Afterthought...I have some 1000 volt, 1.5 amp diodes here...they would work not ? I think the IN4007 is 1000 volt, 1 amp ???
Afterthought...I have some 1000 volt, 1.5 amp diodes here...they would work not ? I think the IN4007 is 1000 volt, 1 amp ???
bereanbill said:
Yes, that's right. However, there are other issues with doing this. Replacing a hollow state diode with an Si diode will result in a significantly higher DC output voltage. The forward drop for an Si diode is about 0.7V, and doesn't rise much higher with increasing current. The forward drop for a hollow state diode is much higher.
In a project I did, I needed 350Vdc at about 100mA. In the junk box, I had a Stancor power xfmr rated at 650Vct @ 150mA. Looked good so far as current. However, connecting that to Si diodes gave a no-load voltage of 458V, and even under load, that didn't drop below 400V. It was either get a new xfmr, or include some sort of voltage dropper, or go with hollow state. A 5U4GB had just the forward drop I needed to get the DC where I needed it.
Is this also the way to add surge protection with the rectifier tube in place ?? I'm thinking the voltage increase is about 20 volts versus a 5Y3 tube?

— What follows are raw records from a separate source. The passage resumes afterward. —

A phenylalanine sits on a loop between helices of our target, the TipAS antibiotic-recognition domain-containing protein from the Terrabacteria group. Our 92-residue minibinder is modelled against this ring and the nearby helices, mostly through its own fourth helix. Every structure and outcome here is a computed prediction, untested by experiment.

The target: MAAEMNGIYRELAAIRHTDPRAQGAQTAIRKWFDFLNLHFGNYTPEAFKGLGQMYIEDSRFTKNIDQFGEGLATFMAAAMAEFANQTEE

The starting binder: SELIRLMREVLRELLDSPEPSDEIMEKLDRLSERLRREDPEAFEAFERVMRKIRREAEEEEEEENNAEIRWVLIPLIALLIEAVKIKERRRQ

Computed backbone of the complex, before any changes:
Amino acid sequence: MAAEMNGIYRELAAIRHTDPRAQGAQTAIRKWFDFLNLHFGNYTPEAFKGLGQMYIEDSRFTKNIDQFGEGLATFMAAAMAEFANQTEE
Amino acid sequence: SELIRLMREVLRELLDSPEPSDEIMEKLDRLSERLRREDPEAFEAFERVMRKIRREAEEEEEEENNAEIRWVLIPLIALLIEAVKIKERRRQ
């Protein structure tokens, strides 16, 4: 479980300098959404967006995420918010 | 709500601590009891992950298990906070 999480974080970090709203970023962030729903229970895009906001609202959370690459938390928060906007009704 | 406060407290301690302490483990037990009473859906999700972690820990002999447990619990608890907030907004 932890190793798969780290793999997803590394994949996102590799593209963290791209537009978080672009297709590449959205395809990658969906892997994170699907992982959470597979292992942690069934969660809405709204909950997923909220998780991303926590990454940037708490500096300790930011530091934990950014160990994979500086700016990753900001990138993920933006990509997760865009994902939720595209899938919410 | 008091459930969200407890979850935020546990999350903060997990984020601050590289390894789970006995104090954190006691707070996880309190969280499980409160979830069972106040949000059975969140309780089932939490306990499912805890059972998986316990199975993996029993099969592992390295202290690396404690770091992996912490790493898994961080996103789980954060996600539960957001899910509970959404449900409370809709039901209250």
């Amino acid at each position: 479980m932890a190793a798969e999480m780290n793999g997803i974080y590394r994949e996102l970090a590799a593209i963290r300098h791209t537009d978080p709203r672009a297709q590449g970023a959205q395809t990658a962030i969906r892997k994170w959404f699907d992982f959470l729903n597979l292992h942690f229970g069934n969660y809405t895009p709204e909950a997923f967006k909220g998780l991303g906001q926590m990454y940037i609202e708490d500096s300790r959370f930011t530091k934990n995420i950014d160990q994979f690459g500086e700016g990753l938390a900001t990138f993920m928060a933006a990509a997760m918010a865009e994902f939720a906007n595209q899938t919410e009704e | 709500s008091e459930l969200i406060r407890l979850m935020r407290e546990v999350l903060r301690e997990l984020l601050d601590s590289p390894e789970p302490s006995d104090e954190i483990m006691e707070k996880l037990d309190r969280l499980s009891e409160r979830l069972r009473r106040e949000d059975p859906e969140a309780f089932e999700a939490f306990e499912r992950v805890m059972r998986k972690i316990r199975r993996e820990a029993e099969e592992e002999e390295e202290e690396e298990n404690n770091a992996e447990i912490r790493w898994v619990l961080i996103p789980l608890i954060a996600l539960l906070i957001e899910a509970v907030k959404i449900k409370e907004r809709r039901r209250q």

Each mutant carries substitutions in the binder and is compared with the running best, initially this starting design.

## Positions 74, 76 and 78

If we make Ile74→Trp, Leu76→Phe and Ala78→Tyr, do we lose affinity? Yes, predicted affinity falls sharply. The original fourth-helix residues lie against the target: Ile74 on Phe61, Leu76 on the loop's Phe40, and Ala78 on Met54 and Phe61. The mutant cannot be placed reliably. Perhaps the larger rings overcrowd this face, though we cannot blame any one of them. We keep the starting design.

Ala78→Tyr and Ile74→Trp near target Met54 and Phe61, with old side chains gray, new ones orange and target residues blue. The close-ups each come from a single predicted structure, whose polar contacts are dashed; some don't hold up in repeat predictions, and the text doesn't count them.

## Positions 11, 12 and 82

Please correct me if I am wrong...and as usual, thanks for all the advice on my previous threads....
Paralleling solid state and hollow state diodes doesn't work. The hollow state diode will have less than a volt across it, and will draw microamps.
If your PRV is high enough, the 1KV / 1.5A diodes will certainly work. Any reasonable DC ripple filter won't come close to its Isurge rating.
Thanks...I can always rely on you, Kevin and Miles. One other ?...is it safe to run a tube rectifier with the diodes in place? If so, what is the result...do I end up with the voltage drop accross the 5Y3 or the increased voltage of the diodes???
This is really beginning to be fun !!!
BTW...anyone following my first build...I replaced the OT with a higher output/quality one and the result was almost unbelieveable...output and sound quality improved remarkably !! Thanks for all your input everyone !!!!
This is really beginning to be fun !!!
BTW...anyone following my first build...I replaced the OT with a higher output/quality one and the result was almost unbelieveable...output and sound quality improved remarkably !! Thanks for all your input everyone !!!!
bereanbill said:Thanks...I can always rely on you, Kevin and Miles. One other ?...is it safe to run a tube rectifier with the diodes in place? If so, what is the result...do I end up with the voltage drop accross the 5Y3 or the increased voltage of the diodes???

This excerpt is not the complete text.